(Data in this exercise Opens)

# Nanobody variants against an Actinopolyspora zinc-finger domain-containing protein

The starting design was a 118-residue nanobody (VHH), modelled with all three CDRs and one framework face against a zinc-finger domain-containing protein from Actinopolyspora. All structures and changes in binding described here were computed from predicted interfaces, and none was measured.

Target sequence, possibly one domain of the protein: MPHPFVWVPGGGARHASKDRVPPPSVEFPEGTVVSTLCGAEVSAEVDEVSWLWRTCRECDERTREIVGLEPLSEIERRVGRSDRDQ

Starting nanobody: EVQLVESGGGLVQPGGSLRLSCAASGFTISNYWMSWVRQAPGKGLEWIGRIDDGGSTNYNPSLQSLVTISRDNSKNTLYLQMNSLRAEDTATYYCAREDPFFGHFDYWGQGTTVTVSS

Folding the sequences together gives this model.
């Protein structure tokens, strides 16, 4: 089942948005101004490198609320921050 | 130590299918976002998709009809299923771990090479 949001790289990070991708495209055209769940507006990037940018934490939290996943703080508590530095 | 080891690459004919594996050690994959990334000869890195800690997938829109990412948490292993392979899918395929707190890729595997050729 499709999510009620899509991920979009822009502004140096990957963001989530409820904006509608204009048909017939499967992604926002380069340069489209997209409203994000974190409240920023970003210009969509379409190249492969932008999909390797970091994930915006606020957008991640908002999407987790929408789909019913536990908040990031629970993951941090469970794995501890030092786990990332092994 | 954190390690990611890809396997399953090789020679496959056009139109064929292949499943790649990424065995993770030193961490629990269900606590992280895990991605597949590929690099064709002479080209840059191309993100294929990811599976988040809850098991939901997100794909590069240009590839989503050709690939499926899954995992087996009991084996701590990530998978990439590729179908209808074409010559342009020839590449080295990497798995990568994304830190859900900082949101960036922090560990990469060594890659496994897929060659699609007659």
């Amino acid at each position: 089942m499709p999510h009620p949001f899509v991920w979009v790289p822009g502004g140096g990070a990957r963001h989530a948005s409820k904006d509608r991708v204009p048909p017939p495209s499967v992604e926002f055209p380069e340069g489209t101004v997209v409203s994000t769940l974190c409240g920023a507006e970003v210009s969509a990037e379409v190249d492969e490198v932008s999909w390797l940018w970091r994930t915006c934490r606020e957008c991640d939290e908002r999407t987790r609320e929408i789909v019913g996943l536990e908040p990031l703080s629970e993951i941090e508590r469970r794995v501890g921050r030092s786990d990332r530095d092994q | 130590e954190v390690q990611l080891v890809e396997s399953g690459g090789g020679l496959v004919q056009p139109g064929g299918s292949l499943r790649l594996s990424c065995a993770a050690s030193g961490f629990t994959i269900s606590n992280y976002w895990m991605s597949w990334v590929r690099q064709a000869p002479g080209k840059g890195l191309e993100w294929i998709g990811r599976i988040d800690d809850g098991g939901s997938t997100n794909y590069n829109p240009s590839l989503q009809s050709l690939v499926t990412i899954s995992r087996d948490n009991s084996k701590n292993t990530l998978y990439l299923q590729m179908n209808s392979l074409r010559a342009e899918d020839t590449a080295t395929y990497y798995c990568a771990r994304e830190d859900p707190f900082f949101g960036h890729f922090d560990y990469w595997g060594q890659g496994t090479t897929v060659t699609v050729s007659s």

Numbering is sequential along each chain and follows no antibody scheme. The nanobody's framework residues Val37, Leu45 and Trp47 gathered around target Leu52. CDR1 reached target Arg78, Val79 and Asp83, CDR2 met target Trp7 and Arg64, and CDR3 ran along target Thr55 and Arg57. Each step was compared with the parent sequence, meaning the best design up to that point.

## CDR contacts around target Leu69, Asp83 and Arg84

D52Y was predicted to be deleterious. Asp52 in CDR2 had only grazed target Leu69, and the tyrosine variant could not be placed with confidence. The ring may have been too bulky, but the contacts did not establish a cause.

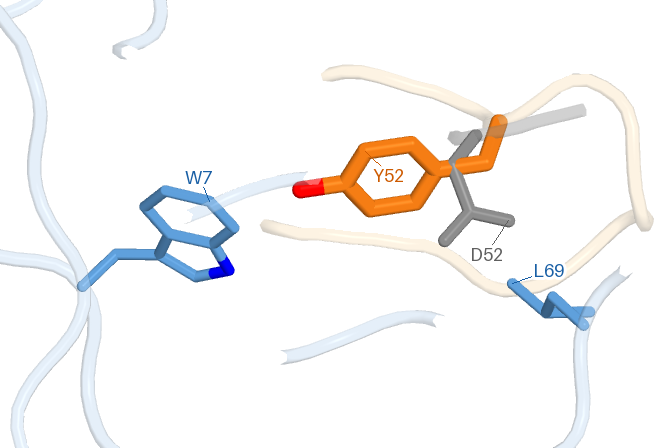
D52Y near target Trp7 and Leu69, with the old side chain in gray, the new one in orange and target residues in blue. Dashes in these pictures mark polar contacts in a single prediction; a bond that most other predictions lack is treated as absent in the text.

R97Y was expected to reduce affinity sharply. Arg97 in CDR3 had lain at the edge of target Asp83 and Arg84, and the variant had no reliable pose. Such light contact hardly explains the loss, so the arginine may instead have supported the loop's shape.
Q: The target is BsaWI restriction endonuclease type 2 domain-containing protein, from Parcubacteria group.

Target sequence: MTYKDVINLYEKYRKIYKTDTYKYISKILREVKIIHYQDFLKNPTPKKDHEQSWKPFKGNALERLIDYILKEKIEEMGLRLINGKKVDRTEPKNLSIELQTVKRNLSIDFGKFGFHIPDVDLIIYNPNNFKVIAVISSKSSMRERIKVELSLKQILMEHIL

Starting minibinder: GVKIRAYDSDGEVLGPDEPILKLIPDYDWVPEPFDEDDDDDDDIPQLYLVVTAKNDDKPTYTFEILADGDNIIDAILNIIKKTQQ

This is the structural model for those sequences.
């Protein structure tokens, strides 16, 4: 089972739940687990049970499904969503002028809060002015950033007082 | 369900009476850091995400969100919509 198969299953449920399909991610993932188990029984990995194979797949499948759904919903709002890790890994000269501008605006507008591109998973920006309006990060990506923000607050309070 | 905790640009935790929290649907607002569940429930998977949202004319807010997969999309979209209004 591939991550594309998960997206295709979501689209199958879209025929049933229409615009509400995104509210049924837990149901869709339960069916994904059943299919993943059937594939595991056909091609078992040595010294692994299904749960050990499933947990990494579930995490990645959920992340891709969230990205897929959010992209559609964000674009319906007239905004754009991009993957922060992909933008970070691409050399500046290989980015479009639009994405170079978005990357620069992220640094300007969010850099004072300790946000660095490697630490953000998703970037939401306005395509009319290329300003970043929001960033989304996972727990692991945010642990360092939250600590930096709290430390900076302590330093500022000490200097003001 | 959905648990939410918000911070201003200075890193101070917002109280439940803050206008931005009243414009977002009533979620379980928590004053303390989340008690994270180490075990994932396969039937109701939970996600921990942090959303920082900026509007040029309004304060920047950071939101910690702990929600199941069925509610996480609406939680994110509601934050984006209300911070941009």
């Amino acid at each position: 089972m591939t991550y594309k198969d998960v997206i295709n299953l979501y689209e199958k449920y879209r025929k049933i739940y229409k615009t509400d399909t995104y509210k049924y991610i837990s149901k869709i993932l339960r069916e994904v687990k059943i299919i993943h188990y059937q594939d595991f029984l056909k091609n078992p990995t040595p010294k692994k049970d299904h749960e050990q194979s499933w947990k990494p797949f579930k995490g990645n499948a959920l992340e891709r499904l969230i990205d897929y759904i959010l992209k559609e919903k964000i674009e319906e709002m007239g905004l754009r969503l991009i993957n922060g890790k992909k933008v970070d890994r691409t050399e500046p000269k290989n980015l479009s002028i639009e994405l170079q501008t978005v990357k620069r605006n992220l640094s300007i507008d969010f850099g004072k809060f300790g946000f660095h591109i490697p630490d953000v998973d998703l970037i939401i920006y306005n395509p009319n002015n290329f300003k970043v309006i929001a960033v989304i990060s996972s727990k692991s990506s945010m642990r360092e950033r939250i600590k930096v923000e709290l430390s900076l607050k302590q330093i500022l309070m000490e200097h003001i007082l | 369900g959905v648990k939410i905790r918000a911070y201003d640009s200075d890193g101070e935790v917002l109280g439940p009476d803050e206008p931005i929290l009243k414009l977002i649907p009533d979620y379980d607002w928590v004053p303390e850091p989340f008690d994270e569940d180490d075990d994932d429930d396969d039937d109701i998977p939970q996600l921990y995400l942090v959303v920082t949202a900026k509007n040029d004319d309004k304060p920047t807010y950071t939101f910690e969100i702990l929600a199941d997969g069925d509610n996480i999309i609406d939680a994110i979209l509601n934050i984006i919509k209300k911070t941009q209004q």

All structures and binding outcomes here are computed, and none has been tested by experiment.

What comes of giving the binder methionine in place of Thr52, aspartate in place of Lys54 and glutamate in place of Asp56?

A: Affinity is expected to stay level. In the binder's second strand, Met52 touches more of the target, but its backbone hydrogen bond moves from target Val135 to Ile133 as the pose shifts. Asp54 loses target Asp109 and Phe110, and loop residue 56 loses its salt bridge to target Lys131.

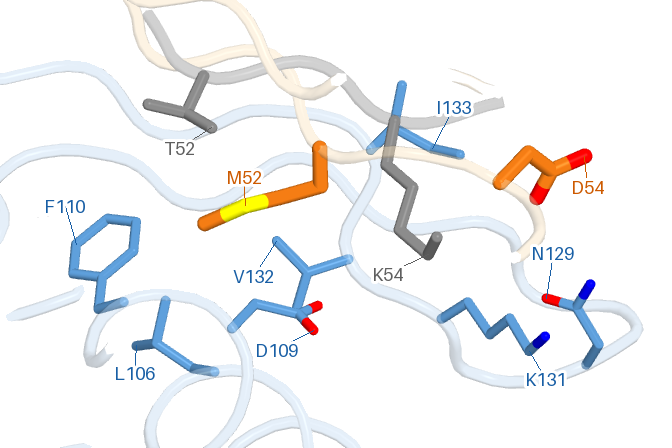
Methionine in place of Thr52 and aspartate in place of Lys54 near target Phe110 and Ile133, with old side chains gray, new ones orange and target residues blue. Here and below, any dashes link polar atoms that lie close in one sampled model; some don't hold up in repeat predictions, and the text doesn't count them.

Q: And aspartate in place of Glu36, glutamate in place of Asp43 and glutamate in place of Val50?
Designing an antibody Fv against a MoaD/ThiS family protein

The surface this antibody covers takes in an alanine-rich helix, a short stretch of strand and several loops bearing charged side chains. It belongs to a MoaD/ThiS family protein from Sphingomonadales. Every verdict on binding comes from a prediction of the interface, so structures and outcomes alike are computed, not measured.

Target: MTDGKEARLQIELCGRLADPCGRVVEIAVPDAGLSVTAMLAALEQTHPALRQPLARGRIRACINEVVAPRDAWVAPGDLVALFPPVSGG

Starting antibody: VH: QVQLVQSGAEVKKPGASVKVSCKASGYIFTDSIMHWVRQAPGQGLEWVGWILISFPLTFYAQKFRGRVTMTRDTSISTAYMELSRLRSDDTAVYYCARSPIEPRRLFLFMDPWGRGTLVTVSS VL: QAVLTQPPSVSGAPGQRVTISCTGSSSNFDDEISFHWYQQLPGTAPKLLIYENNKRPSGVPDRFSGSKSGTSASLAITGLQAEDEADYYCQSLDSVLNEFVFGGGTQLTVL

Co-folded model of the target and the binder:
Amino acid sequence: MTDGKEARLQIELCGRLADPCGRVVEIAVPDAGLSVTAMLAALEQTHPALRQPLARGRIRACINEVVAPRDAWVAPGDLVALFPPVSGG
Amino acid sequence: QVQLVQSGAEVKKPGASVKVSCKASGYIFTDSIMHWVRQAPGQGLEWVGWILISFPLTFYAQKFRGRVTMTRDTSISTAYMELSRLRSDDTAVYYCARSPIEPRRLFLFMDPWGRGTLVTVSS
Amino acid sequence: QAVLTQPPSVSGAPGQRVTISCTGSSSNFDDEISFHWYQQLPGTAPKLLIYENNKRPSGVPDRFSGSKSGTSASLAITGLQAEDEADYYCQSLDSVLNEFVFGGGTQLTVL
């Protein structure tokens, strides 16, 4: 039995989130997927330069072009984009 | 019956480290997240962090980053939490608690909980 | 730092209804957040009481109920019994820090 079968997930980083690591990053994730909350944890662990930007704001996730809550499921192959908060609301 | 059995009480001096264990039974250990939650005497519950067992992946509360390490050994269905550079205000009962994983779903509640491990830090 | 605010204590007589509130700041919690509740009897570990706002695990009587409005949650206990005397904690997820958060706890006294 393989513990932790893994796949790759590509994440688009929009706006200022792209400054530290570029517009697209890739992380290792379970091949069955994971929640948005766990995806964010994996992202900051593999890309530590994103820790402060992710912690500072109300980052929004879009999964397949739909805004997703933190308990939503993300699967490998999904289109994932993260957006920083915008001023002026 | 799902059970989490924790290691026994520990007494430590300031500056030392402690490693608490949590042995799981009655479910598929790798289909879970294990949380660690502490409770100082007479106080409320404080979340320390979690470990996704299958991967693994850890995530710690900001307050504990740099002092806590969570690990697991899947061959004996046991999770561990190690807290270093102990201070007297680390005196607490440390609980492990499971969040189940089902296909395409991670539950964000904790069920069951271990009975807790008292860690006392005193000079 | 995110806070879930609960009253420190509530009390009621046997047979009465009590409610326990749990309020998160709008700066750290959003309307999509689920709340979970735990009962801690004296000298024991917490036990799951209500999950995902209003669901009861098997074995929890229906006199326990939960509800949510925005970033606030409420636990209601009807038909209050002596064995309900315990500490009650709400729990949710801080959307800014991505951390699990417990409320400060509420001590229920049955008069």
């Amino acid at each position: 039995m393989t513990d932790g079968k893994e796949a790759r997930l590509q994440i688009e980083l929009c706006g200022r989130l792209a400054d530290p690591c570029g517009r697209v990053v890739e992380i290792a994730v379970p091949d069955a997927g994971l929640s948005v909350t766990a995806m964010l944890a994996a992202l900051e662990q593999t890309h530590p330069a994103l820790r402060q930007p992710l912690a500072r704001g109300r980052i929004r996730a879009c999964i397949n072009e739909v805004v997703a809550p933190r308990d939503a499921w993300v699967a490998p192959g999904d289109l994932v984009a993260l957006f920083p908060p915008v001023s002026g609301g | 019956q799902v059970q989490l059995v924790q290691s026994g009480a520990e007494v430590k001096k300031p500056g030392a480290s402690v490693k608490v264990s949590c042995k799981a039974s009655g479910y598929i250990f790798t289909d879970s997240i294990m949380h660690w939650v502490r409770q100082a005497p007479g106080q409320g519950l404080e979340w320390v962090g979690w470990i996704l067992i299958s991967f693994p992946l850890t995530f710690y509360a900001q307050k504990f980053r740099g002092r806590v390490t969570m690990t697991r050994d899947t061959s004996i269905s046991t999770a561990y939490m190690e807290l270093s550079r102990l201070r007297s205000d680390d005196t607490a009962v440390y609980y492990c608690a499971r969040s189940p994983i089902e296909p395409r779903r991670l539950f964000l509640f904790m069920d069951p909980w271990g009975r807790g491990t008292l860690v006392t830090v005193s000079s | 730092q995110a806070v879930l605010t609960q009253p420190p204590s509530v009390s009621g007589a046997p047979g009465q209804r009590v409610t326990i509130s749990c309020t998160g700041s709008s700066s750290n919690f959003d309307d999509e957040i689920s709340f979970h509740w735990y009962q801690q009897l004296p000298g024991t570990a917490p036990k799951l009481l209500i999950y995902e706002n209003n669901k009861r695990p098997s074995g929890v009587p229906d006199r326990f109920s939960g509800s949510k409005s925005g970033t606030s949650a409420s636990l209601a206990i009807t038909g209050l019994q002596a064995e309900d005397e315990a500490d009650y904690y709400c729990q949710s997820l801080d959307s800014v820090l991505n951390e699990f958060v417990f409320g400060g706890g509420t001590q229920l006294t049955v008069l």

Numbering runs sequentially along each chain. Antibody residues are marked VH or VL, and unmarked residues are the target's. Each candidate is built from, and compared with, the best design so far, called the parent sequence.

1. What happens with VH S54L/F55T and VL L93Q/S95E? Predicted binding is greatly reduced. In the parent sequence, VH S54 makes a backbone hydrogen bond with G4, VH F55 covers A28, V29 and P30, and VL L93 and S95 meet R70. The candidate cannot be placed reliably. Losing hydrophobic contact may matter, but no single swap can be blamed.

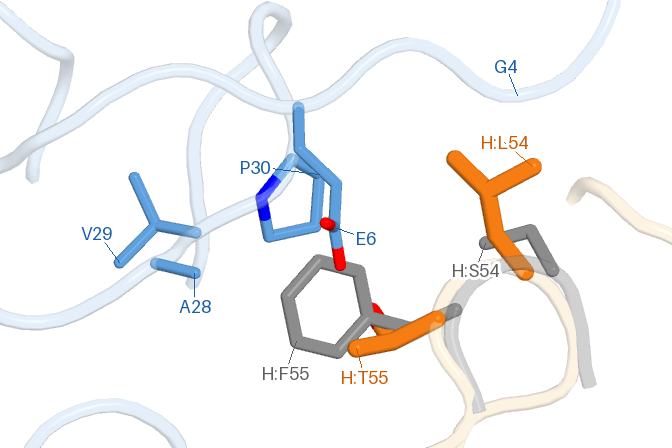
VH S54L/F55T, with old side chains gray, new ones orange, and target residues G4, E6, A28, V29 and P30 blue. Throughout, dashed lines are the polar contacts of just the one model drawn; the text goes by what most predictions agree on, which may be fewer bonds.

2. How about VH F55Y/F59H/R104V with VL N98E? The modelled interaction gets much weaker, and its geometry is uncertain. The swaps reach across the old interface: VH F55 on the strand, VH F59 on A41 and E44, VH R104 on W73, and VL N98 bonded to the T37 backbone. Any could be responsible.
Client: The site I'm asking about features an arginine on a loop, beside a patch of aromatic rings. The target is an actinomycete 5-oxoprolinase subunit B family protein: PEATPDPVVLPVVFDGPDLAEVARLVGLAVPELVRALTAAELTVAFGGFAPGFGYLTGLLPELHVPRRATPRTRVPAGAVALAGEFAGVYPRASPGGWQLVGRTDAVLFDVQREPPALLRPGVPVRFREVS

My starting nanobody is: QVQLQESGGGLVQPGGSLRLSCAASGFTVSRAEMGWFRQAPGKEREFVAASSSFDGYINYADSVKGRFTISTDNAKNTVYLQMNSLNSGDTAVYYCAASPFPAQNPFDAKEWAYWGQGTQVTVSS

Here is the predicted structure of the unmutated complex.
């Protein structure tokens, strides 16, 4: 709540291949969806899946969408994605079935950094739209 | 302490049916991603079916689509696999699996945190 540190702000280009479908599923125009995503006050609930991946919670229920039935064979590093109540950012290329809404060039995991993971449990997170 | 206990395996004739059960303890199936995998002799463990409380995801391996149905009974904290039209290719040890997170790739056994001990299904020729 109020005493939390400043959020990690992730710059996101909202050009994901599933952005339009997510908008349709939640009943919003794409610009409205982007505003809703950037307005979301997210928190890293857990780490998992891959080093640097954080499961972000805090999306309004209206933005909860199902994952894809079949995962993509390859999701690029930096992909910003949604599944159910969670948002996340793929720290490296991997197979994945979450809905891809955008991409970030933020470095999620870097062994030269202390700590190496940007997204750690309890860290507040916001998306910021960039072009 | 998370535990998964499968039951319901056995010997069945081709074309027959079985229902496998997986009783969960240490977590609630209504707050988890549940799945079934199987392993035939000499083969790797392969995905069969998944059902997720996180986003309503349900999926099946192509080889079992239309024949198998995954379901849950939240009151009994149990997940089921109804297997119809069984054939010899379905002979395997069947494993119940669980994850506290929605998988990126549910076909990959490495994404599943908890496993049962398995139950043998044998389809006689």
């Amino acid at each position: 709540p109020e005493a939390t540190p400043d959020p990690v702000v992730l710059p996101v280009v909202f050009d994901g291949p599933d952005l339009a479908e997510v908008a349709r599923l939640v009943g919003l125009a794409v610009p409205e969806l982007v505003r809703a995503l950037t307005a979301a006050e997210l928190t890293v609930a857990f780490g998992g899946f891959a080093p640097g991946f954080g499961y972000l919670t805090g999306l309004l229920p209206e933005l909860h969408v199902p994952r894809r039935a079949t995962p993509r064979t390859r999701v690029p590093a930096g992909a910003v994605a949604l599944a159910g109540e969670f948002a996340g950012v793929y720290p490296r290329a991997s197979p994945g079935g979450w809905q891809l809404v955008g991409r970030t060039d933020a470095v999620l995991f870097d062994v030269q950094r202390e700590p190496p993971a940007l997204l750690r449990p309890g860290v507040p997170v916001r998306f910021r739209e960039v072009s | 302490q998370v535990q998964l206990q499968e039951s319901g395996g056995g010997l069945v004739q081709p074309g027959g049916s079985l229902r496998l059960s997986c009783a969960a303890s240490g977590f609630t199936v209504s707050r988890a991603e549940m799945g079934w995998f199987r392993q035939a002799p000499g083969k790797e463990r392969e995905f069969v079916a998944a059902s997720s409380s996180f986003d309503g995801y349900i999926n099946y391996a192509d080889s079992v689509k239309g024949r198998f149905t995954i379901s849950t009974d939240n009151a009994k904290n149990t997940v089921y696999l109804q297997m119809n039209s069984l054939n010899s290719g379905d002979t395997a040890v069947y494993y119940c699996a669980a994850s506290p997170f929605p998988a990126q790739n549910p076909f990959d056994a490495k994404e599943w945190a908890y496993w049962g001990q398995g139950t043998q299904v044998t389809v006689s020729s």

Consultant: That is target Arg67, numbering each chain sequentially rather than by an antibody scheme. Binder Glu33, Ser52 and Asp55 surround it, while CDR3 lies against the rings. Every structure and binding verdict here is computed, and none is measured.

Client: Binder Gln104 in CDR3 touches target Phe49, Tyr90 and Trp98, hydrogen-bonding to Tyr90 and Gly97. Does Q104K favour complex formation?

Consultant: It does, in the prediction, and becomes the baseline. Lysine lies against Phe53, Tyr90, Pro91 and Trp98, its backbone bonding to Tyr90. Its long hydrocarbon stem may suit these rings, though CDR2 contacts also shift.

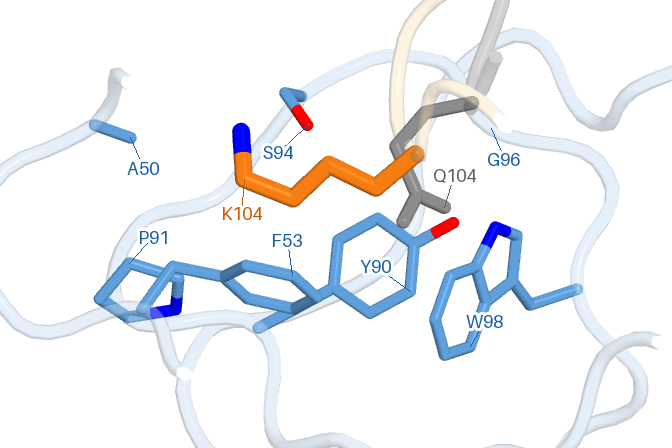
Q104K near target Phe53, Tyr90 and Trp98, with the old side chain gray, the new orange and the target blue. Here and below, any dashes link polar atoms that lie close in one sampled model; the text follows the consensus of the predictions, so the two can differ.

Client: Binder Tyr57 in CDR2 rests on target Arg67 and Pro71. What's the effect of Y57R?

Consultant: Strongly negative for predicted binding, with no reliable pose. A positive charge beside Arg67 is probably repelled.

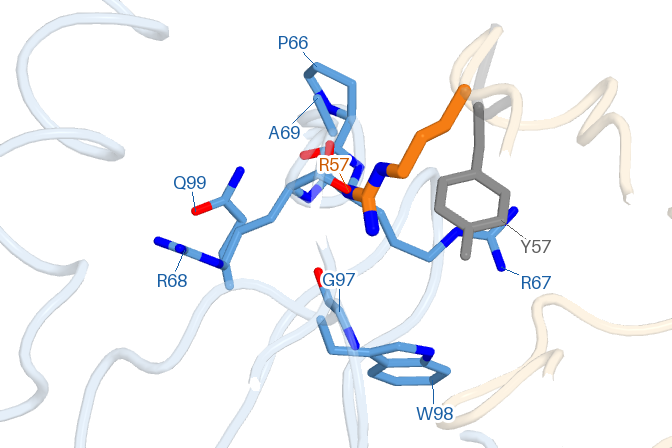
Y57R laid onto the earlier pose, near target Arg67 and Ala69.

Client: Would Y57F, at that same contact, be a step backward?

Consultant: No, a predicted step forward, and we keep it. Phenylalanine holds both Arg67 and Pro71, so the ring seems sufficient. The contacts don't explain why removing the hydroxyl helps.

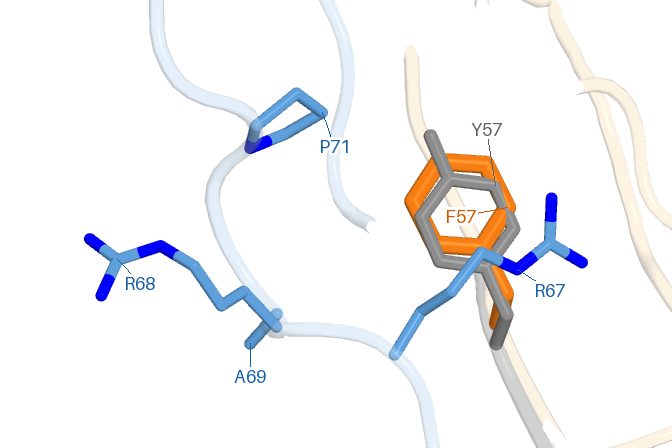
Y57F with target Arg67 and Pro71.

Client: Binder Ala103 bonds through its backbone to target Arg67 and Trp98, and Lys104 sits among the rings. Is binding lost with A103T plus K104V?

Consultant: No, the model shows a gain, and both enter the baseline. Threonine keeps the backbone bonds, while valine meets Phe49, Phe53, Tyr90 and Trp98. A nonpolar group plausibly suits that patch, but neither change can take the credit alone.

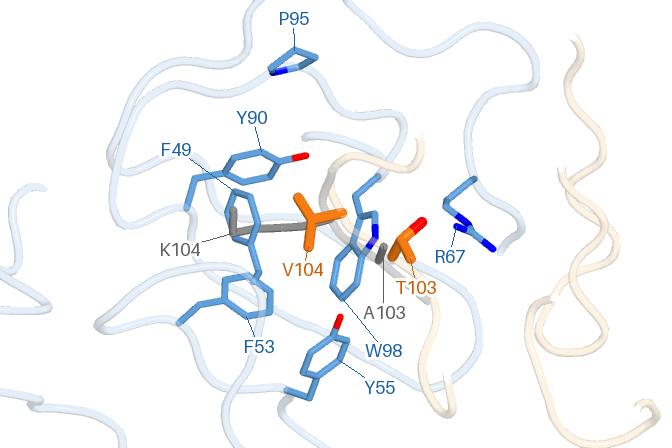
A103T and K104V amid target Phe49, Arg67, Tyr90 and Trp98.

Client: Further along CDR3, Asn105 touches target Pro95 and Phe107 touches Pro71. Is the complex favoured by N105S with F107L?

(Data in this exercise Closes)

Match on "sequences" and report each line of the data above that has it.

Folding the sequences together gives this model.
This is the structural model for those sequences.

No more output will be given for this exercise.